### Required work
In the material below, find each line holding the string "hurt" and copy it.
═══ Stored data
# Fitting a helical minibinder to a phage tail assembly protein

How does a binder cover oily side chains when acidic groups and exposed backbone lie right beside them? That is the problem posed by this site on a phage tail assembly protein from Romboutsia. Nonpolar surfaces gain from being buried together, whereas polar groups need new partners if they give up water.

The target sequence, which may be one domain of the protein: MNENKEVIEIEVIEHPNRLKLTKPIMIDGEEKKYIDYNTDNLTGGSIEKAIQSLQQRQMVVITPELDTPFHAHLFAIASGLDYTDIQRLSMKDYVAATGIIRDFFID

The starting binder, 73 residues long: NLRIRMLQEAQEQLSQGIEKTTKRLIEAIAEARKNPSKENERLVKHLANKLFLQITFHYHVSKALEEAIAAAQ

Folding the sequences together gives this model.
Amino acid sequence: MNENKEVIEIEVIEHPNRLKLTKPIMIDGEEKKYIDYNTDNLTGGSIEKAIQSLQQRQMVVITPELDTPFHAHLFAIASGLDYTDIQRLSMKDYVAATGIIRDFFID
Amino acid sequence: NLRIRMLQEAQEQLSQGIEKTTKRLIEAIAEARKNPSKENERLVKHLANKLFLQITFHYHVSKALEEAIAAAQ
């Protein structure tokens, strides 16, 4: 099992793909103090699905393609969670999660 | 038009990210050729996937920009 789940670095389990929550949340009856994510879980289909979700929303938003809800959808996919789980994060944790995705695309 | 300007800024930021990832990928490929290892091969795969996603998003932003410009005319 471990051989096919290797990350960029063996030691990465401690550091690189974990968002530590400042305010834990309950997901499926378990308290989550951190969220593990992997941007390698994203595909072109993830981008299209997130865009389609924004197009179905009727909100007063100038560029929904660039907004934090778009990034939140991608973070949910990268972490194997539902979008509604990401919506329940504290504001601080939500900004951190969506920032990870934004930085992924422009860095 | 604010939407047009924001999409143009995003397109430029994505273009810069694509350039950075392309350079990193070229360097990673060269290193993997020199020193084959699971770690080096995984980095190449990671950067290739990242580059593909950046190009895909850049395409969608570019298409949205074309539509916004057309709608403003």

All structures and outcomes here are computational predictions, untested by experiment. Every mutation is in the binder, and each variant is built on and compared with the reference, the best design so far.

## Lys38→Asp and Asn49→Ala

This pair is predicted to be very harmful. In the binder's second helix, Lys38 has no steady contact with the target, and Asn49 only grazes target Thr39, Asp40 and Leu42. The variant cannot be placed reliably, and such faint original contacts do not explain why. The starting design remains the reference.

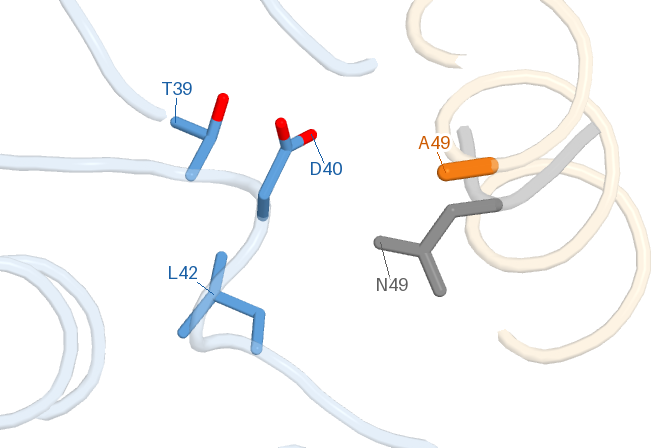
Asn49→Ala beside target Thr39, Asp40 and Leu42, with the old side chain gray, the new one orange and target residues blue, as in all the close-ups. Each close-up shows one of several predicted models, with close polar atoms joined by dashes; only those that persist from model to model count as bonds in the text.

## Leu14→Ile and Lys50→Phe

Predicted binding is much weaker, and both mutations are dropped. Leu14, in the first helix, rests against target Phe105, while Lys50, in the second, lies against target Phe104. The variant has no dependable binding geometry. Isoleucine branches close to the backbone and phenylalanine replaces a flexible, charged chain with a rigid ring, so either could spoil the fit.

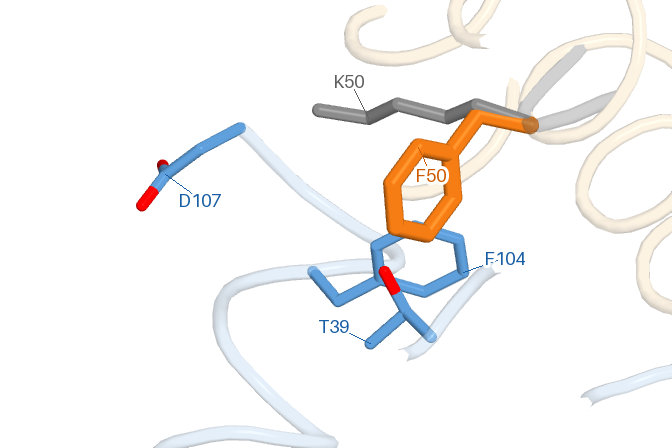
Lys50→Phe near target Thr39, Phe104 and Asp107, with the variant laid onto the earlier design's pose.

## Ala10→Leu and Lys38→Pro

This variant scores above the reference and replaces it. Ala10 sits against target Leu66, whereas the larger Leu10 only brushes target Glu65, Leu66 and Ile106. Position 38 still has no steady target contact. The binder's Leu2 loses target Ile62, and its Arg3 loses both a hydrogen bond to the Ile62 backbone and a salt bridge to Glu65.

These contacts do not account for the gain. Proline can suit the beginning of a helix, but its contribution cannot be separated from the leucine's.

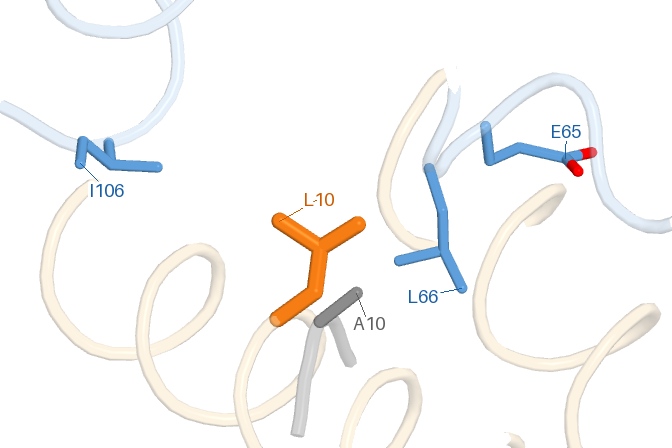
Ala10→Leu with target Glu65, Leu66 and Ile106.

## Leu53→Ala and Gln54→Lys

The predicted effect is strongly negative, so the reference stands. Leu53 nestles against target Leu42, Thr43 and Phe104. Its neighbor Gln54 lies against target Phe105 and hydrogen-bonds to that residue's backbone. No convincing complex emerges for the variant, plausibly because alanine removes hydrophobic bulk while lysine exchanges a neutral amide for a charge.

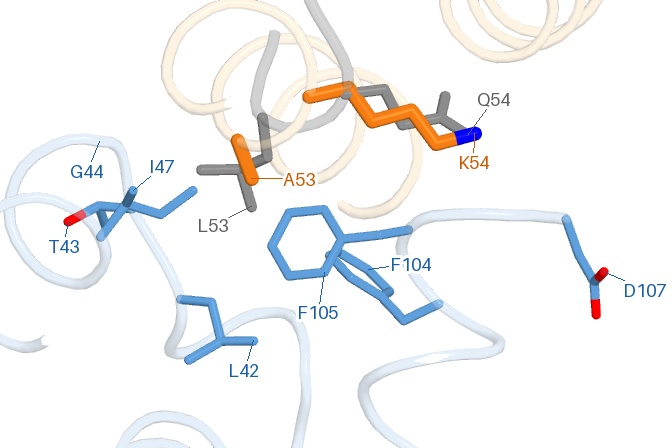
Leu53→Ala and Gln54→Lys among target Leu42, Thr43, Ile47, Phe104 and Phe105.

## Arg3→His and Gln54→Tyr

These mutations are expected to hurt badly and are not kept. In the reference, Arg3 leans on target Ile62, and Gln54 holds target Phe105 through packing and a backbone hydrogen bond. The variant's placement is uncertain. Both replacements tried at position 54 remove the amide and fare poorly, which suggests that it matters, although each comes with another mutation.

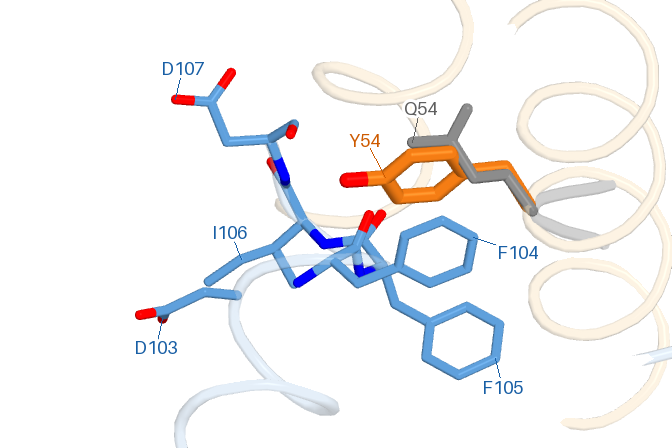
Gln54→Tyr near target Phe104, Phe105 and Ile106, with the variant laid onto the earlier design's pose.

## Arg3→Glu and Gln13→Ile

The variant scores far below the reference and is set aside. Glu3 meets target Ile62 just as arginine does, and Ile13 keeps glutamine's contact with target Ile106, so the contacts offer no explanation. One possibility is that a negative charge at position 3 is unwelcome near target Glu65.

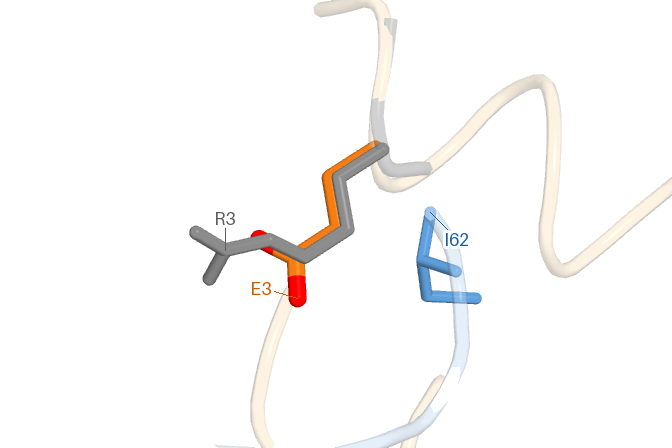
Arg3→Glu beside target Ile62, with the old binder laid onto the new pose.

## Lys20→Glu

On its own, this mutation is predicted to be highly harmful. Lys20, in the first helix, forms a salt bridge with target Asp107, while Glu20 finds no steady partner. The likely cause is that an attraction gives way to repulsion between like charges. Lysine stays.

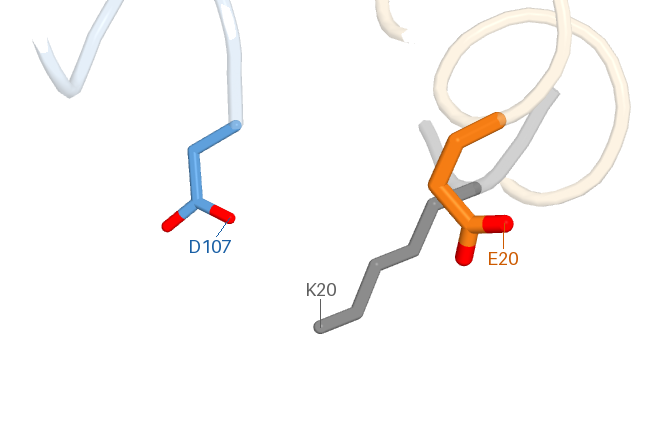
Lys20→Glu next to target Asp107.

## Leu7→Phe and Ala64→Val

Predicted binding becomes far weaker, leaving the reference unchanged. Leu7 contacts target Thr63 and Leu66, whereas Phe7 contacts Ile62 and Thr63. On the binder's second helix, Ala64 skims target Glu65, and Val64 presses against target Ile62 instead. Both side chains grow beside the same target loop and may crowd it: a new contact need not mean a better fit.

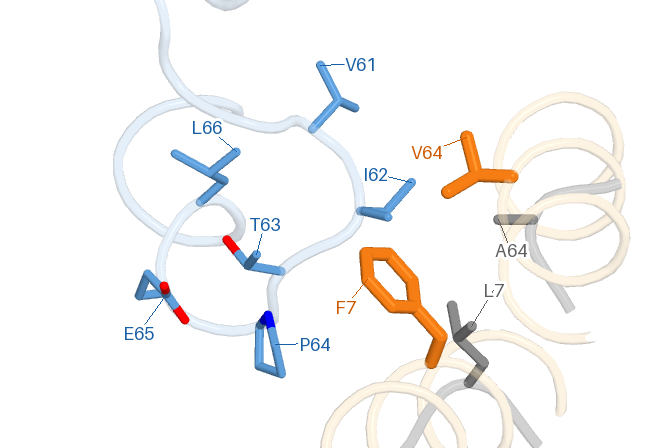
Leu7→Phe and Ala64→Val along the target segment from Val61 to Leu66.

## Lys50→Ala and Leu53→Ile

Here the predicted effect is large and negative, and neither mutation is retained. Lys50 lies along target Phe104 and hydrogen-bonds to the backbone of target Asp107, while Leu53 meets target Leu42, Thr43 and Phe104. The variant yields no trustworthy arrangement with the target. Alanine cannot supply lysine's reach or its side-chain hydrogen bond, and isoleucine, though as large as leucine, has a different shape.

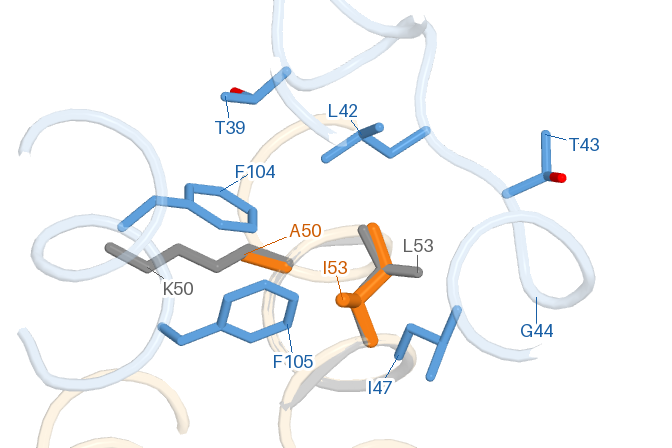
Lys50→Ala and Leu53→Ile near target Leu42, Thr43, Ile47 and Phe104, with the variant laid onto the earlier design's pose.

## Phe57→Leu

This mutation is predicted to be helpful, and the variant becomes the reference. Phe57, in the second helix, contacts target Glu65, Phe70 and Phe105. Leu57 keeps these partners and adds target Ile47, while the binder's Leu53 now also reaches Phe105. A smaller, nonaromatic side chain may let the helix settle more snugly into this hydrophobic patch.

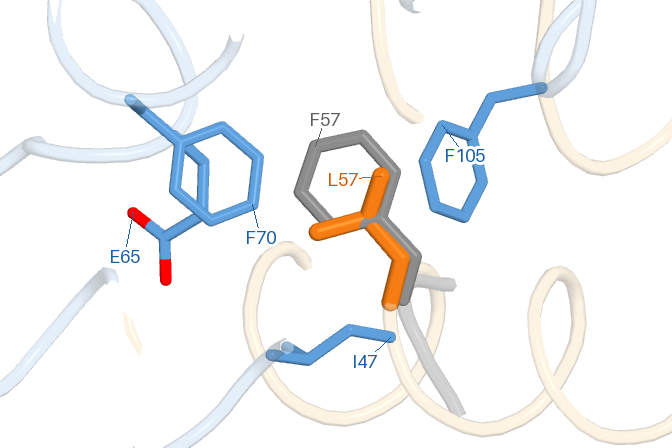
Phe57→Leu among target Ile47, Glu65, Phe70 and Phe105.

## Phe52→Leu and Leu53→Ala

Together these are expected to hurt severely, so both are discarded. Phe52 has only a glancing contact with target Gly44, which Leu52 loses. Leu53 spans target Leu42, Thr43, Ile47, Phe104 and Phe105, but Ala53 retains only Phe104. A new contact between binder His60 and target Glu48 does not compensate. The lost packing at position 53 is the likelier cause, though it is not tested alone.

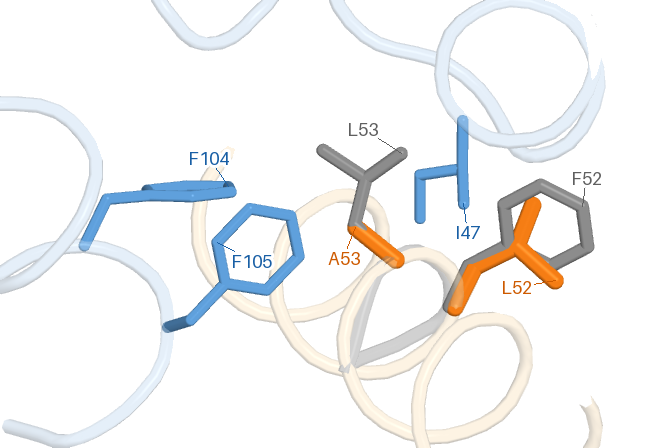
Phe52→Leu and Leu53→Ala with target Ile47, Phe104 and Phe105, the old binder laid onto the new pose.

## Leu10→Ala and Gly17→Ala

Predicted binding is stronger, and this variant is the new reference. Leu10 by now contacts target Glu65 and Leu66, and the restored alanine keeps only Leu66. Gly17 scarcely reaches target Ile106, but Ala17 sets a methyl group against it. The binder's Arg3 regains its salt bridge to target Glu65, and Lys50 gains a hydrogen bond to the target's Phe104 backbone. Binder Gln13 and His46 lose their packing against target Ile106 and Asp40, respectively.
══════
### Reply to the exercise
These mutations are expected to hurt badly and are not kept. In the reference, Arg3 leans on target Ile62, and Gln54 holds target Phe105 through packing and a backbone hydrogen bond. The variant's placement is uncertain. Both replacements tried at position 54 remove the amide and fare poorly, which suggests that it matters, although each comes with another mutation.
Together these are expected to hurt severely, so both are discarded. Phe52 has only a glancing contact with target Gly44, which Leu52 loses. Leu53 spans target Leu42, Thr43, Ile47, Phe104 and Phe105, but Ala53 retains only Phe104. A new contact between binder His60 and target Glu48 does not compensate. The lost packing at position 53 is the likelier cause, though it is not tested alone.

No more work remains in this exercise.